[[ Data provided, beginning ]]

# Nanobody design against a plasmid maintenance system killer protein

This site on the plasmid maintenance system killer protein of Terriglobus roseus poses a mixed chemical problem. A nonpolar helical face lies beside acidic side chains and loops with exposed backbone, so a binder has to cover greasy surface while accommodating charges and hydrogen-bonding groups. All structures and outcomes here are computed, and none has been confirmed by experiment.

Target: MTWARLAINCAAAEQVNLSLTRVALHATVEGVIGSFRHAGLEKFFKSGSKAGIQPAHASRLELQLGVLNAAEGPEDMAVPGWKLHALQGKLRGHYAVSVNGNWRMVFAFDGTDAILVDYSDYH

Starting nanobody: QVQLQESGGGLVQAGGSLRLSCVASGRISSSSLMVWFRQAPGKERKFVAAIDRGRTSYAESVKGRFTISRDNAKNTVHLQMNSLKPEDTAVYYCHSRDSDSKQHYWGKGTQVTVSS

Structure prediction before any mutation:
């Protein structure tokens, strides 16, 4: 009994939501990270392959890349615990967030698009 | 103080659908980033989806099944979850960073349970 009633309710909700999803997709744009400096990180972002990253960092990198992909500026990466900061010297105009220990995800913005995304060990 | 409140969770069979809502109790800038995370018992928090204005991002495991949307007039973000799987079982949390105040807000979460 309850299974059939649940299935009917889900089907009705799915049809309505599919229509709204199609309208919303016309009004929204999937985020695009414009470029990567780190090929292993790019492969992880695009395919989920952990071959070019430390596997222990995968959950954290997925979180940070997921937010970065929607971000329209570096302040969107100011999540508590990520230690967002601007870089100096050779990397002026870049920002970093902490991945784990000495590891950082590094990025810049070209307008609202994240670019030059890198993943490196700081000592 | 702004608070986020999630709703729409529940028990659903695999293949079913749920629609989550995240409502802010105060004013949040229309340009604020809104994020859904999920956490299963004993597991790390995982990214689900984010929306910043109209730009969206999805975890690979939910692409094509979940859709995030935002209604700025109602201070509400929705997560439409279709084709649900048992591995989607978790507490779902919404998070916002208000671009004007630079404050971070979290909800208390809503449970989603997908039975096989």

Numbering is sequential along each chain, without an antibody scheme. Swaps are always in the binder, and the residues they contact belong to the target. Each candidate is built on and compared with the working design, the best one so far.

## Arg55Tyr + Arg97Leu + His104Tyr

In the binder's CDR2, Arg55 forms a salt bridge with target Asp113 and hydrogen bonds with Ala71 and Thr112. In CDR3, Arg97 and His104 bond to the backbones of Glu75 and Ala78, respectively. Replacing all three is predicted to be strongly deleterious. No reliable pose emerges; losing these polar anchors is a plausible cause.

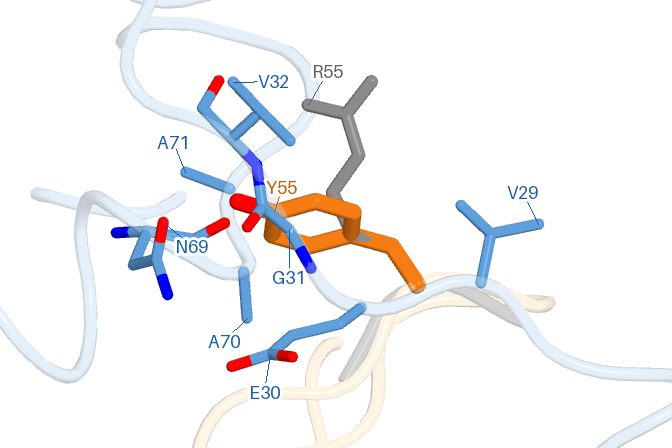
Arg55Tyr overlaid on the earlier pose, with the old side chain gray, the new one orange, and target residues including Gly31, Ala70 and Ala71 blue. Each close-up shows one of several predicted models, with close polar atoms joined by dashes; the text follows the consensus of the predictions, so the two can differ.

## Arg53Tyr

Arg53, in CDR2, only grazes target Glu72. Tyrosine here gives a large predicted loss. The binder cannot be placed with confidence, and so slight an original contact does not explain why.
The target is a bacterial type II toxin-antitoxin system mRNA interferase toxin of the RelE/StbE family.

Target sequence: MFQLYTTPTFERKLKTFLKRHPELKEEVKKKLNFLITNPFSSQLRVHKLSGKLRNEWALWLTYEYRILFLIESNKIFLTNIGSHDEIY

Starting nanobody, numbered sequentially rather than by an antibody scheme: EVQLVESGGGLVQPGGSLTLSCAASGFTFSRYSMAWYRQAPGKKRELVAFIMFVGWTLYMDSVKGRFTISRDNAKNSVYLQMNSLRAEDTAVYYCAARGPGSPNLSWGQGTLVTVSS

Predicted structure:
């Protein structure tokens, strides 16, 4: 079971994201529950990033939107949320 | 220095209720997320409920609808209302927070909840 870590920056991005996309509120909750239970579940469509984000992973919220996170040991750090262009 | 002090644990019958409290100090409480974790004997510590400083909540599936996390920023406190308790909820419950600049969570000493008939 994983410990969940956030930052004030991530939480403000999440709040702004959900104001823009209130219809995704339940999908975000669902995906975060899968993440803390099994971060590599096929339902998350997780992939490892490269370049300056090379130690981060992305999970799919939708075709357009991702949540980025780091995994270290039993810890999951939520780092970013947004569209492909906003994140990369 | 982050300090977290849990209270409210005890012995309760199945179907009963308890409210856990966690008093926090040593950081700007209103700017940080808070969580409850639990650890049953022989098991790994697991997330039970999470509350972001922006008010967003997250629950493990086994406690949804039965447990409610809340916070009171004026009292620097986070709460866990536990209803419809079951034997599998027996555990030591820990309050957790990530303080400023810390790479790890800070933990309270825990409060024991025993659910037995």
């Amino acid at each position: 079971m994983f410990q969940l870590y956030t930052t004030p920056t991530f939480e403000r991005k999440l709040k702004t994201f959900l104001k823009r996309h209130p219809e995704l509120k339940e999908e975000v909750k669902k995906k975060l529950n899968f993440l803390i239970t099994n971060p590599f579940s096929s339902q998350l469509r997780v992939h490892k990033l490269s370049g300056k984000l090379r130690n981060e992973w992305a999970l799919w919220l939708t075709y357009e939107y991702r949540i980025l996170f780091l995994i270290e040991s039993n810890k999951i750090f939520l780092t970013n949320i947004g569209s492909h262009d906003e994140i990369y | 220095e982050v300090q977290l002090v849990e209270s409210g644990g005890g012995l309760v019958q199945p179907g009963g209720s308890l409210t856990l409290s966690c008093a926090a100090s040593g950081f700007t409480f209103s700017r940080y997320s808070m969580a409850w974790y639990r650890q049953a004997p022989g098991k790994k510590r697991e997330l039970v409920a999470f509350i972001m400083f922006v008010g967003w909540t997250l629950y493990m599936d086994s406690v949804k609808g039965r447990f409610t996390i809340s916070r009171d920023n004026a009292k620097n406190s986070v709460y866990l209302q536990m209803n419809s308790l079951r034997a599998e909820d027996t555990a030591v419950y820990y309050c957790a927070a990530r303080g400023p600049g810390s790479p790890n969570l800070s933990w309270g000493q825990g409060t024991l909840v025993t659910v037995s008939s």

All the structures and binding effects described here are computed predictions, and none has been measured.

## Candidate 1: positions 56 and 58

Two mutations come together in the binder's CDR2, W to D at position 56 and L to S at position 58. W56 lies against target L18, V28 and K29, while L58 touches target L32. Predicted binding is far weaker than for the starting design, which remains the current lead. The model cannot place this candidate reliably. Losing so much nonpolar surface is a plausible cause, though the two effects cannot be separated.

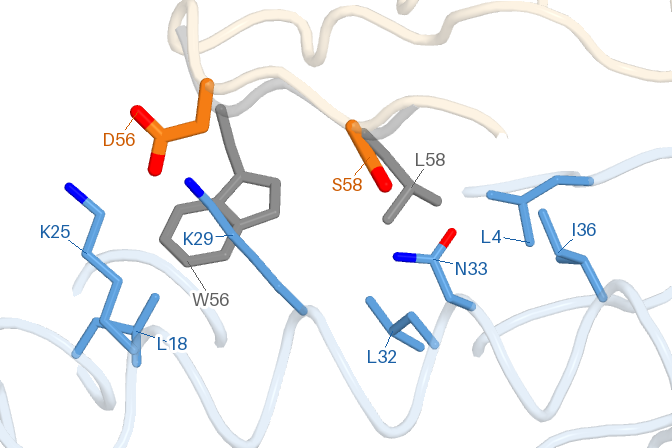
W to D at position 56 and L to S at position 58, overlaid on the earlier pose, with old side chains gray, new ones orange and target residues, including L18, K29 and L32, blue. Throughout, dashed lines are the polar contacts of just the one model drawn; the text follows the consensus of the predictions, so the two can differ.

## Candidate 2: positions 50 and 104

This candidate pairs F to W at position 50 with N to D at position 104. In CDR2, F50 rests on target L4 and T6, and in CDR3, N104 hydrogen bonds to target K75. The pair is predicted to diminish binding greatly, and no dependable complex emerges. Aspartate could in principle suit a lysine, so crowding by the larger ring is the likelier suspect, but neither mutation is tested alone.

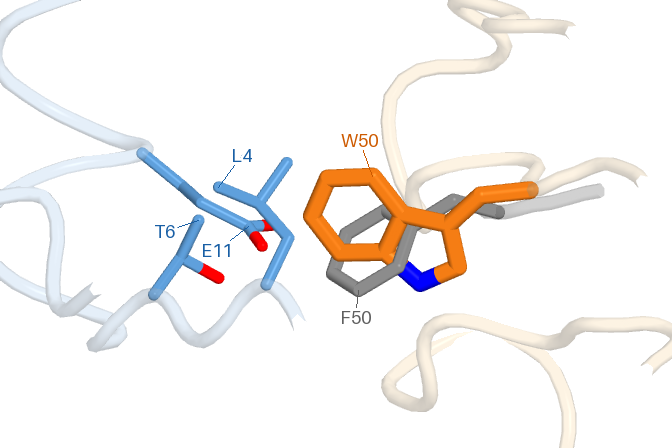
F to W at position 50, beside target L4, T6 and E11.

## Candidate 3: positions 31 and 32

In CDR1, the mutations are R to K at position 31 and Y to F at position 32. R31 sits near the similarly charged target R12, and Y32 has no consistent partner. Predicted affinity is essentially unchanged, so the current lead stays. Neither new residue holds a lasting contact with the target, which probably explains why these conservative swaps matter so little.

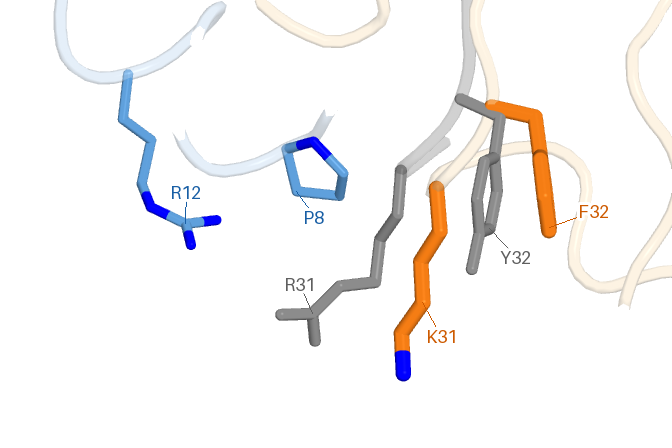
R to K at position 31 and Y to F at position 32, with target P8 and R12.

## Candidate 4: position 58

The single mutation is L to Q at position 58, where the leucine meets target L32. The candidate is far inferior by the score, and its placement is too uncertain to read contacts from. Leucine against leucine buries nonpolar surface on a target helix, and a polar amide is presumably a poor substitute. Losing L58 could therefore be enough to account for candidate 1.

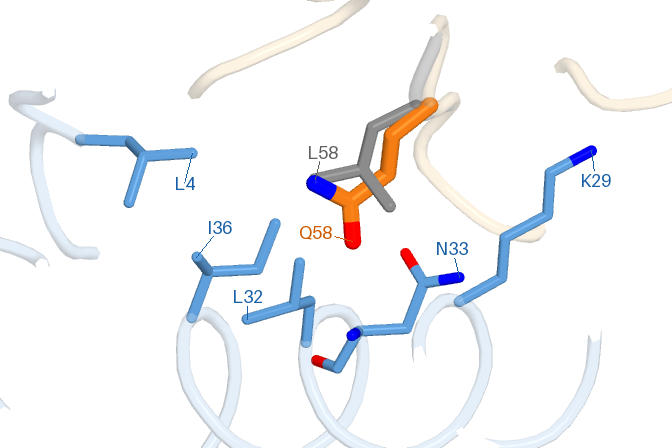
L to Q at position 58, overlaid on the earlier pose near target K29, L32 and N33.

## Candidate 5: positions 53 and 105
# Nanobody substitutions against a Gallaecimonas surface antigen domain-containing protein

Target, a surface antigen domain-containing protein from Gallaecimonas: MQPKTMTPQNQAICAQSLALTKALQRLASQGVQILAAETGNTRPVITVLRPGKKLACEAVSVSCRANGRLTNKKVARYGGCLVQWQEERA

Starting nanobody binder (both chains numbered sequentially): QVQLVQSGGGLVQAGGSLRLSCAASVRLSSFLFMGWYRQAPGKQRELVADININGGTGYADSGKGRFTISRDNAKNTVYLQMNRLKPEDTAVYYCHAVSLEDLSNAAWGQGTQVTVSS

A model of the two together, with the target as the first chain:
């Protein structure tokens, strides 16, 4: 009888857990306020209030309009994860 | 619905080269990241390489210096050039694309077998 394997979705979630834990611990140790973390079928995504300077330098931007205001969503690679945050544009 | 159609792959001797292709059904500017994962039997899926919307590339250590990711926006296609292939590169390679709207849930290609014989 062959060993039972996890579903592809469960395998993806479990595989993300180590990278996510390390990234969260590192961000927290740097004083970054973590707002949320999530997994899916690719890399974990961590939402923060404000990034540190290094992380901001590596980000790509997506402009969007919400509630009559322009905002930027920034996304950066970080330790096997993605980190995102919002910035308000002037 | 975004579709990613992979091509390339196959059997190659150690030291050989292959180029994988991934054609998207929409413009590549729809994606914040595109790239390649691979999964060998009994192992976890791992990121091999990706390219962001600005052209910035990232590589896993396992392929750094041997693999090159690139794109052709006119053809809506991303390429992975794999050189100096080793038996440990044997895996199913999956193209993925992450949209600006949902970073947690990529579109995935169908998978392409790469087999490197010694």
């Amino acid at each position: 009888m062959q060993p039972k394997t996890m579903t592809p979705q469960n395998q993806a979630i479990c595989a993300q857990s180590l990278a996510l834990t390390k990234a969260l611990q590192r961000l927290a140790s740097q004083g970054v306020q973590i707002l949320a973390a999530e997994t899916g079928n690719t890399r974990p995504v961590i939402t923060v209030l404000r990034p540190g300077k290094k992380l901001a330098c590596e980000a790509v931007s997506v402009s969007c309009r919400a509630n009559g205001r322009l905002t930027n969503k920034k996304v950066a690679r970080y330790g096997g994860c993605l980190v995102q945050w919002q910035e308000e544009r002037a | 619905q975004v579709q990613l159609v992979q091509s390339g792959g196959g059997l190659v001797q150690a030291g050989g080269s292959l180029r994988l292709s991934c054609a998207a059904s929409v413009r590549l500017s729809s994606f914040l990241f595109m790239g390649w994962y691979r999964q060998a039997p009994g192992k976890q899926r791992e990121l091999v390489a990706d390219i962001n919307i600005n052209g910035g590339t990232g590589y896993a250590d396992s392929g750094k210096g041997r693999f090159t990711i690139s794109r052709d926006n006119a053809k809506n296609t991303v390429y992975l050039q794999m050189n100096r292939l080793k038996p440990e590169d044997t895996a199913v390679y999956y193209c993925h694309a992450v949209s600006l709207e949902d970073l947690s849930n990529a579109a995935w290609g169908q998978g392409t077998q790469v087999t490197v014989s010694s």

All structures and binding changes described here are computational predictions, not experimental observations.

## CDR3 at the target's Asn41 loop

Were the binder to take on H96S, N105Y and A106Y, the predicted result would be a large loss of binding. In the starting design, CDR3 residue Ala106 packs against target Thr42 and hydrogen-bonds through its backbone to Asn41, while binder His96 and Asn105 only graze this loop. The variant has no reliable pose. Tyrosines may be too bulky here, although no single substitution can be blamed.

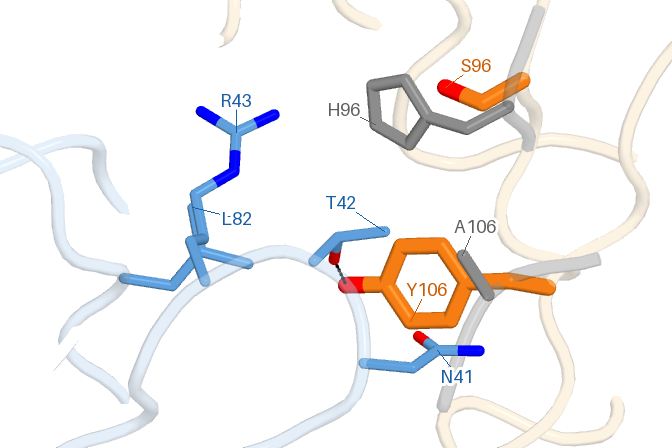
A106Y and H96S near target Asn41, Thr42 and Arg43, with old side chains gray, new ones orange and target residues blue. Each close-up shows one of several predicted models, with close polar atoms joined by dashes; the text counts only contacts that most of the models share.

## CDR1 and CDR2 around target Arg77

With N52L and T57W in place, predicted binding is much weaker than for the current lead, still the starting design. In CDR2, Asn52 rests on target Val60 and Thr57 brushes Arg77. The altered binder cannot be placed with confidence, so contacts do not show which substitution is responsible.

[[ Data provided, end ]]

The lines to copy exactly start with the line above that has "## Candidate 4: position 58" and go on through the line that has "A model of the"; please include both, add nothing else, and omit the pictures.

Exercise response »
## Candidate 4: position 58

The single mutation is L to Q at position 58, where the leucine meets target L32. The candidate is far inferior by the score, and its placement is too uncertain to read contacts from. Leucine against leucine buries nonpolar surface on a target helix, and a polar amide is presumably a poor substitute. Losing L58 could therefore be enough to account for candidate 1.

L to Q at position 58, overlaid on the earlier pose near target K29, L32 and N33.

## Candidate 5: positions 53 and 105
# Nanobody substitutions against a Gallaecimonas surface antigen domain-containing protein

Target, a surface antigen domain-containing protein from Gallaecimonas: MQPKTMTPQNQAICAQSLALTKALQRLASQGVQILAAETGNTRPVITVLRPGKKLACEAVSVSCRANGRLTNKKVARYGGCLVQWQEERA

Starting nanobody binder (both chains numbered sequentially): QVQLVQSGGGLVQAGGSLRLSCAASVRLSSFLFMGWYRQAPGKQRELVADININGGTGYADSGKGRFTISRDNAKNTVYLQMNRLKPEDTAVYYCHAVSLEDLSNAAWGQGTQVTVSS

A model of the two together, with the target as the first chain:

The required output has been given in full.